Depending on the total amount of values and their density, ZomboDB may rewrite using a "PointInSet" query, a series of "Range" queries, a combination of both, or it may decide that's it's simply more efficient to walk all the doc_values for left_fieldname and look them up in the results from FastTerms, either by probing the underlying sparse bit set or a binary search if a bit set couldn't be used.

It's important to understand that when a Lucene Query is being executed by Elasticsearch, it's being executed in parallel for every primary shard on the outer index. So if your index has 40 shards then the CrossJoinQuery is being executed 40 times, which amounts to 40 FastTerms lookups against the join index to retrieve all the results for each shard.

The can_optimize_joins property, which only comes in to play if the ZomboDB indexes involved are configured with compatible block_routing_field and shards settings, can ameliorate this combinatorial query execution explosion. This is an advanced topic covered in BLOCK-ROUTING.md.

Notes on Performance

Generally speaking, cross-index joining is very fast. In my tests with reasonable-sized data (50G indices with 10M+ rows), it out-performs (what used to be) SIREn in all of my (non-scientific) benchmarking.
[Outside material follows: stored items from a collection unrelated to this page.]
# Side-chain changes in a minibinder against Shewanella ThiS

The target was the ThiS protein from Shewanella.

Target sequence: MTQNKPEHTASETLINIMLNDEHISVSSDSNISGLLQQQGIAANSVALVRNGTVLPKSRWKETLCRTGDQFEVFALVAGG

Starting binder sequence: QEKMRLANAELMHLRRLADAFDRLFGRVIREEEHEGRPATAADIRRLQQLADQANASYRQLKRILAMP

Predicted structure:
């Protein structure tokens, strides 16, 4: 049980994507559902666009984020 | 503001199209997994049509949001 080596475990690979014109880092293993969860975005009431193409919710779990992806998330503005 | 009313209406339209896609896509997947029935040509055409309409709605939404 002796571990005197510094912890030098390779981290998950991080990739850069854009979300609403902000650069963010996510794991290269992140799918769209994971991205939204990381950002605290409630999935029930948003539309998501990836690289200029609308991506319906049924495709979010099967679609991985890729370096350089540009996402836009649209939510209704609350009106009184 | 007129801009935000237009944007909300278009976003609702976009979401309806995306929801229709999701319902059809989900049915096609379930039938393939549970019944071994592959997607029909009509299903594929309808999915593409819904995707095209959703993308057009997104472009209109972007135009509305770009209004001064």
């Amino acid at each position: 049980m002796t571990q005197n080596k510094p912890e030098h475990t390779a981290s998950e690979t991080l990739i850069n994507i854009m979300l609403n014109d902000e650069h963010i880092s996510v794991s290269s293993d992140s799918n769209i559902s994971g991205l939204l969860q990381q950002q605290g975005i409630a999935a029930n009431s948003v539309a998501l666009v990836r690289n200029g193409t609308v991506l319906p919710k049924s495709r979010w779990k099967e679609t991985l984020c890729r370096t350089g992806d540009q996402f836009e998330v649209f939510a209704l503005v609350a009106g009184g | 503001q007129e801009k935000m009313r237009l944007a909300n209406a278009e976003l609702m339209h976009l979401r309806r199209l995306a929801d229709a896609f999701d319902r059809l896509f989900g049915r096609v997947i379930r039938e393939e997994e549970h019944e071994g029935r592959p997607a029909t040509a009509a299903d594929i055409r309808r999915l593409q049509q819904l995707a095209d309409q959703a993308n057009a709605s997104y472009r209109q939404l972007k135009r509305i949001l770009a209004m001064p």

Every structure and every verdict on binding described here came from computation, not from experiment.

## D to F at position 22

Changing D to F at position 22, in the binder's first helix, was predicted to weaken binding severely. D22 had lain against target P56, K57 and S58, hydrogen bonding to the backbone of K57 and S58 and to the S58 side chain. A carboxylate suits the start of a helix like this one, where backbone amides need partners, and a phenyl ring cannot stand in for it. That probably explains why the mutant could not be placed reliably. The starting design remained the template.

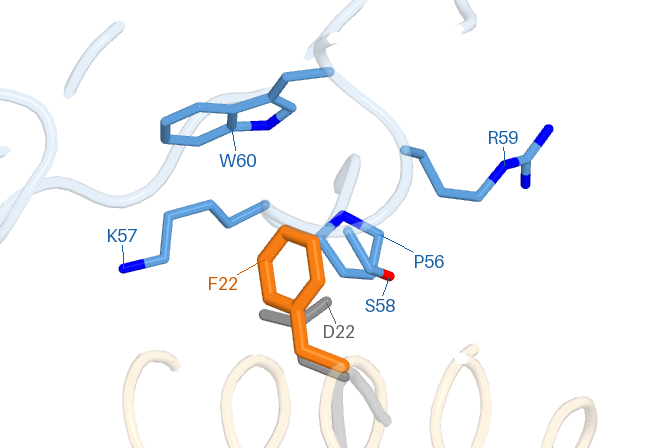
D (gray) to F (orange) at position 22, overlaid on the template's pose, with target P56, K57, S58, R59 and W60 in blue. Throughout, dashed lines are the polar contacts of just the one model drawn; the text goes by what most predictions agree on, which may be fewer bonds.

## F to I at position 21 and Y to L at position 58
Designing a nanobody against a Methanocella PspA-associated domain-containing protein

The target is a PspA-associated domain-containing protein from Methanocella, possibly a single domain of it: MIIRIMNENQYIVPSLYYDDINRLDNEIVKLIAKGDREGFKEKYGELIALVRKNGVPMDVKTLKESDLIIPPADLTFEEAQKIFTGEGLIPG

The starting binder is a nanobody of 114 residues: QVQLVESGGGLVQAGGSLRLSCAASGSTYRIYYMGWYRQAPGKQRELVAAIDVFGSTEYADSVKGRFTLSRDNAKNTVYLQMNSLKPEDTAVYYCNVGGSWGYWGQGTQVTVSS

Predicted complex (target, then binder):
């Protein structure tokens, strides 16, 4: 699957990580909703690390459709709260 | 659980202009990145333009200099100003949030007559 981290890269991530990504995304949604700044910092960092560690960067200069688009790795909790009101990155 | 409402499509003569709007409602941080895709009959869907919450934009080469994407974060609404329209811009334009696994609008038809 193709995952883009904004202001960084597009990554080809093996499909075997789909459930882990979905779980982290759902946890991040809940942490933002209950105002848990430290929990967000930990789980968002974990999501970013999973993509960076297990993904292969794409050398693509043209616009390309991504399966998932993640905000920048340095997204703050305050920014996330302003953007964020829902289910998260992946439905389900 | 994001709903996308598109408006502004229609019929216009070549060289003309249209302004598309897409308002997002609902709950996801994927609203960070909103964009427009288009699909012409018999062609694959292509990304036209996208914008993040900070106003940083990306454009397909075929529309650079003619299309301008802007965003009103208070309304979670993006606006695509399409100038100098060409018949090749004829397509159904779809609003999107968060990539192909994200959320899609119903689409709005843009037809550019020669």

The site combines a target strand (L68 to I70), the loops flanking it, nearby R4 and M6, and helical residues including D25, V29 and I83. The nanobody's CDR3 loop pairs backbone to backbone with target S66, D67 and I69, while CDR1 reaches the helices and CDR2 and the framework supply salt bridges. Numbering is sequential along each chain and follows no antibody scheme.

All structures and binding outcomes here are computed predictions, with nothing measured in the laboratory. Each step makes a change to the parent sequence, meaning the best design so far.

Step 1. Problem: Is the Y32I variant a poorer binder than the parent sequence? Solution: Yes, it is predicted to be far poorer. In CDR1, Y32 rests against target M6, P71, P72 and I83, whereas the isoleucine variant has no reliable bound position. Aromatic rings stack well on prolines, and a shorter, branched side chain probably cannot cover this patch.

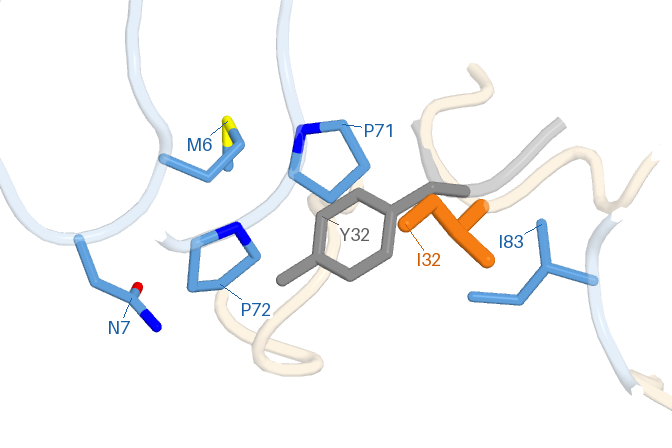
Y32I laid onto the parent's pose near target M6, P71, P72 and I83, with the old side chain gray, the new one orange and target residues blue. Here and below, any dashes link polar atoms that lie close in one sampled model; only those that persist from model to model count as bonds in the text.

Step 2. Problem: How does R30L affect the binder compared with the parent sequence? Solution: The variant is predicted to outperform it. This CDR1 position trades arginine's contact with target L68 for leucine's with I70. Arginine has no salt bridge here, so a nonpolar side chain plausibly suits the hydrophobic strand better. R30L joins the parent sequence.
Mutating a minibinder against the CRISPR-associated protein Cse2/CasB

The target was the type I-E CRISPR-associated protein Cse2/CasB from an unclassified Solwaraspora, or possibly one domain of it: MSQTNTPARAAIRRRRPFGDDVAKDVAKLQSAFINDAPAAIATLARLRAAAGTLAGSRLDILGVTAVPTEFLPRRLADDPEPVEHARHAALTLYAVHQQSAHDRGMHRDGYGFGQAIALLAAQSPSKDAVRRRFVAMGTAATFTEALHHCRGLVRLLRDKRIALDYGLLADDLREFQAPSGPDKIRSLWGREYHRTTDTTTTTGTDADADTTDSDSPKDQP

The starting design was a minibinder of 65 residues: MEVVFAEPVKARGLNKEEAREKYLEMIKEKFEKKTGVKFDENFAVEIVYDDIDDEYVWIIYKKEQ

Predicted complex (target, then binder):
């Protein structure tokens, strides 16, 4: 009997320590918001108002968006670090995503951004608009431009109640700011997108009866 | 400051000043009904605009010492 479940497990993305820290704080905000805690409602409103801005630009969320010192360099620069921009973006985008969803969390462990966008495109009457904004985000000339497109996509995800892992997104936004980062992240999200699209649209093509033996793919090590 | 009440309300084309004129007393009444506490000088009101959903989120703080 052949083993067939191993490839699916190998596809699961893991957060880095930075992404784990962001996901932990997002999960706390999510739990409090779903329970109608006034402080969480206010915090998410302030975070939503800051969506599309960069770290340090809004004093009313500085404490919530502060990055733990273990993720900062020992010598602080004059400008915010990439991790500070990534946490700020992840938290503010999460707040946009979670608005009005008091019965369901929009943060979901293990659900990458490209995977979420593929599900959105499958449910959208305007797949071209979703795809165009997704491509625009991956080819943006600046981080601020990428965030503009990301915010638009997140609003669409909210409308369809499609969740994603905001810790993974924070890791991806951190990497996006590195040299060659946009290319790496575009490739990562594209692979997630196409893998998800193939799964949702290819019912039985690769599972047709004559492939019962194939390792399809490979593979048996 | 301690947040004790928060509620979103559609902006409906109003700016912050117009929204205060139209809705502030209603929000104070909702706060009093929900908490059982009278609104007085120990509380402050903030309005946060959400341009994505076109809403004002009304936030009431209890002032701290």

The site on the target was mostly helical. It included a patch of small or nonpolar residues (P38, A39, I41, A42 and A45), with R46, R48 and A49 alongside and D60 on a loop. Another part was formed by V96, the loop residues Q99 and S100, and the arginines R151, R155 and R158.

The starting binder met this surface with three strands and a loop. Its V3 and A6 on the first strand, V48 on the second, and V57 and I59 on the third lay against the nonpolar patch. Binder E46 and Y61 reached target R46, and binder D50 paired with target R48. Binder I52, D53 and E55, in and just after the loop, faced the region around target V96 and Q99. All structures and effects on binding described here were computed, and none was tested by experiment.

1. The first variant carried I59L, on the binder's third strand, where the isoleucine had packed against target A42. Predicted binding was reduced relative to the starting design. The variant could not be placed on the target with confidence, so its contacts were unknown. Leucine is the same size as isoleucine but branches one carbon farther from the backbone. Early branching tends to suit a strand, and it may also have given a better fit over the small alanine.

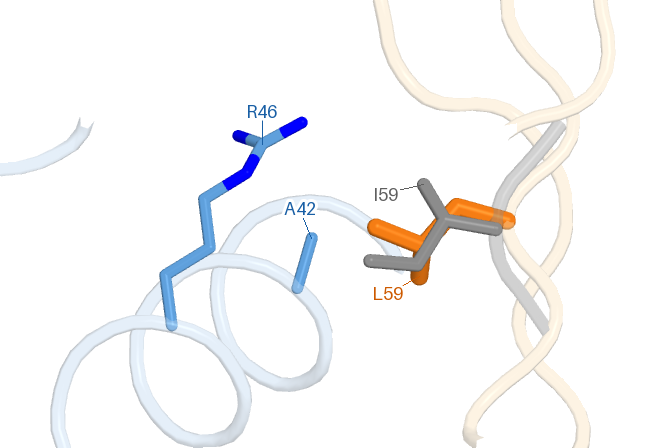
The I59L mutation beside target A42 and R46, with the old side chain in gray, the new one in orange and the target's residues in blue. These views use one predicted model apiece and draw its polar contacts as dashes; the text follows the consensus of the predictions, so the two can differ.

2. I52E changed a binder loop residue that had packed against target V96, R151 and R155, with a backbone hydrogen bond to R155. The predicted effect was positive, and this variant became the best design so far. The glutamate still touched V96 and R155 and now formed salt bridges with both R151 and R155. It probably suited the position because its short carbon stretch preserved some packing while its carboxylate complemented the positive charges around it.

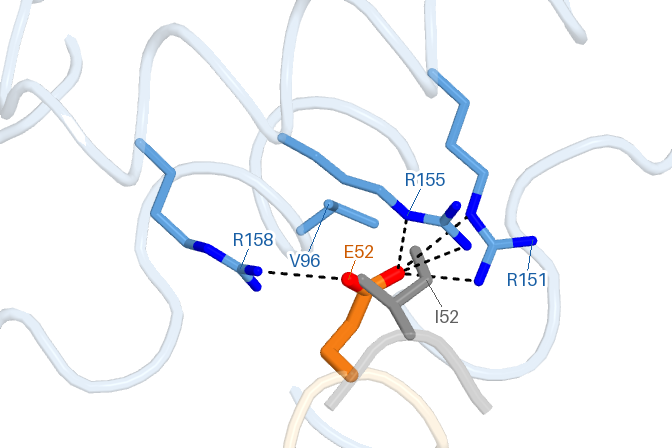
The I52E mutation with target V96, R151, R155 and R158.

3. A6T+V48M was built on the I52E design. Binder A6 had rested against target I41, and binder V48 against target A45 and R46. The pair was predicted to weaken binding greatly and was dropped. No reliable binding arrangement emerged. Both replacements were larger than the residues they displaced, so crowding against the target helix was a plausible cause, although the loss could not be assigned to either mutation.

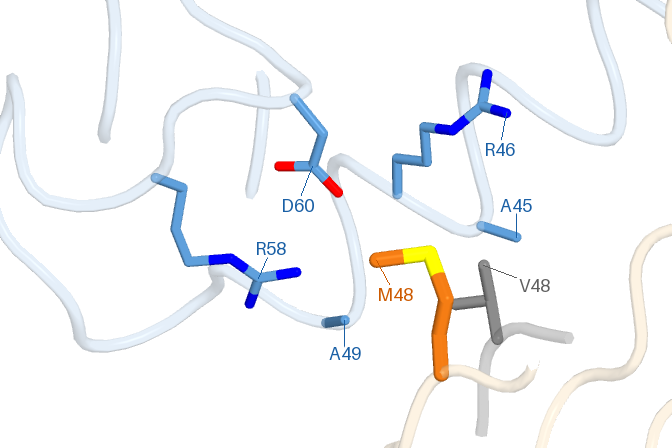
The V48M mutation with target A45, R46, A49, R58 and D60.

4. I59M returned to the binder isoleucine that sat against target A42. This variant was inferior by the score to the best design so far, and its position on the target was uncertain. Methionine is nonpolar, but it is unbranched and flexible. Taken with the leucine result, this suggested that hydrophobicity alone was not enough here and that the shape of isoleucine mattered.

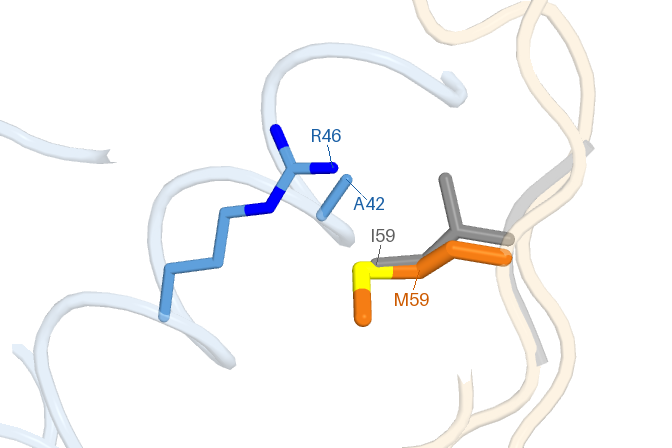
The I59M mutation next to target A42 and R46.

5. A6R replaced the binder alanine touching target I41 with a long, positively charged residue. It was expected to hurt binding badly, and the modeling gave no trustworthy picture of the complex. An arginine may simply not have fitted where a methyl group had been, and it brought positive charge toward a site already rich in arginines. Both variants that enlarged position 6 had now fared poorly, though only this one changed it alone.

It's important to remember that joining on integer keys (either 32bit or 64bit) is always going to be faster than joining on String keys -- likely by a few orders of magnitude.

Additionally, CrossJoinQuery is somewhat designed such that it'll perform faster as the number of matching join rows increases. That may seem counter-intuitive, but assuming your join keys represent serial primary key values (which is common in relational Postgres databases), CrossJoinQuery can ultimately optimize the join such that it only needs to execute a single range query that encompasses all keys. Obviously, this would be when the join matches all rows.

And in the in-between areas where you're only joining to a subset, if that subset happens to follow the natural ordering of your primary keys, then ZomboDB is again able to reduce the query to simple range queries (range queries are extremely fast with Lucene 6.6).